▸ **WHAT TO PRODUCE**: Lines with "contacts": state how many there are in the records below, and nothing else.

[Records contained in a dataset]
----
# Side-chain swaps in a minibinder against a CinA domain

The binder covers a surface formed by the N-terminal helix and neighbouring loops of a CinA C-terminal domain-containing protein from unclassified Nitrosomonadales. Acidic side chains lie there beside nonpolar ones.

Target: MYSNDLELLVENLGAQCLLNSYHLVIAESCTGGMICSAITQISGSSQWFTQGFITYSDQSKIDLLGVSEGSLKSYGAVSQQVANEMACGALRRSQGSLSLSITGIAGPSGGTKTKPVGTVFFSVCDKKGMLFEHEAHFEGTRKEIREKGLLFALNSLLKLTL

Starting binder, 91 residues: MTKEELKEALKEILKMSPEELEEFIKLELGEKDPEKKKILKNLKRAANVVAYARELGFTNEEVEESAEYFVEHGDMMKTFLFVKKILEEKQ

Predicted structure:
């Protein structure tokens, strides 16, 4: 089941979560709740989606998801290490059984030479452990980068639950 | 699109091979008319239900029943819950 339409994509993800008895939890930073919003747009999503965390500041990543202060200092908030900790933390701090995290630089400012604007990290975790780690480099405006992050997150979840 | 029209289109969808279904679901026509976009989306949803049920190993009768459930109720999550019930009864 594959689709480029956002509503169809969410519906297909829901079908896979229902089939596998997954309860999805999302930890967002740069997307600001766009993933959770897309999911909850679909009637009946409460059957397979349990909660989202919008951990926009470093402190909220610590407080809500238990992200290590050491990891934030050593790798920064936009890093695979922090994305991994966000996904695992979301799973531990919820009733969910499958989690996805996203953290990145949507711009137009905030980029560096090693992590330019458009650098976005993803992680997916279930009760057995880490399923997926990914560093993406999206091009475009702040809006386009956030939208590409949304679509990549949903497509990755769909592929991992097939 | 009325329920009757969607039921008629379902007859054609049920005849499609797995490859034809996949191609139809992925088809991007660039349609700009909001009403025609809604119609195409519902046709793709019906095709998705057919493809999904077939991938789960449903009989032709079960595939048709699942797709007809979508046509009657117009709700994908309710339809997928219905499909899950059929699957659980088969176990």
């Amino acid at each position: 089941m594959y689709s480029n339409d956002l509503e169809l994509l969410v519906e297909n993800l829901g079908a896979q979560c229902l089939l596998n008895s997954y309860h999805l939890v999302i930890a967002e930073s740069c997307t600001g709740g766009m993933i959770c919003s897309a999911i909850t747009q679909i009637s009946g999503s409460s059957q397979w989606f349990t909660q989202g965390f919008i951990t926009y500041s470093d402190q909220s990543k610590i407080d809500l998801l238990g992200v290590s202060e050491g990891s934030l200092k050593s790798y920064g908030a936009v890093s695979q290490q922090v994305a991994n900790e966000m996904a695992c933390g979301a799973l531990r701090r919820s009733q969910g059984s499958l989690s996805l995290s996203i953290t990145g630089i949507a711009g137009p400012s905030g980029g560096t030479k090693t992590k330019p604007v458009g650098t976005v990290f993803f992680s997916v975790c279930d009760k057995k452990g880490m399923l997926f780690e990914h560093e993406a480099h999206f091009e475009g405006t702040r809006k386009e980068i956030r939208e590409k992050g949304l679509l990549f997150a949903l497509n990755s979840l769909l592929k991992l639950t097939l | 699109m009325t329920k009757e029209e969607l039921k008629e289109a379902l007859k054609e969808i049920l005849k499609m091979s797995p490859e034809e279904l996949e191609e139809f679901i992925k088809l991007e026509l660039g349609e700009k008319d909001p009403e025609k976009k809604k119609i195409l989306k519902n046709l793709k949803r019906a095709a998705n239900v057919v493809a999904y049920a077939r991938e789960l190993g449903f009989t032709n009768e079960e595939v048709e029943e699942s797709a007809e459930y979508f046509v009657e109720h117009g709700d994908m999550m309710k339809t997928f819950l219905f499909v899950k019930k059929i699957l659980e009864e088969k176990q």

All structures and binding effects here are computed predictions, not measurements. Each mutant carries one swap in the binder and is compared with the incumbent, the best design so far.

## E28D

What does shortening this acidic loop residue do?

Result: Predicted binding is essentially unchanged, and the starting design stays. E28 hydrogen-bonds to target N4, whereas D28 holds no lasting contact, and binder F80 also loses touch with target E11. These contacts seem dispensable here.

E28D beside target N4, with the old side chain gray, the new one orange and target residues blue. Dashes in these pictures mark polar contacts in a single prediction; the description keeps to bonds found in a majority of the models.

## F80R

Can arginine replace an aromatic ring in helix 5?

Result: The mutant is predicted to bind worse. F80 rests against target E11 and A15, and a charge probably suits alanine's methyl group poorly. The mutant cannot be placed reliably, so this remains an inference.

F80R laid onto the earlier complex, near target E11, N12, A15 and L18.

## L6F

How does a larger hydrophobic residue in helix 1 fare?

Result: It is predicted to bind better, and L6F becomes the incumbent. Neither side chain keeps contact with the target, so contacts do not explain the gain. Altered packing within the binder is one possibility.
----
▸ **EXERCISE RESULT**: 3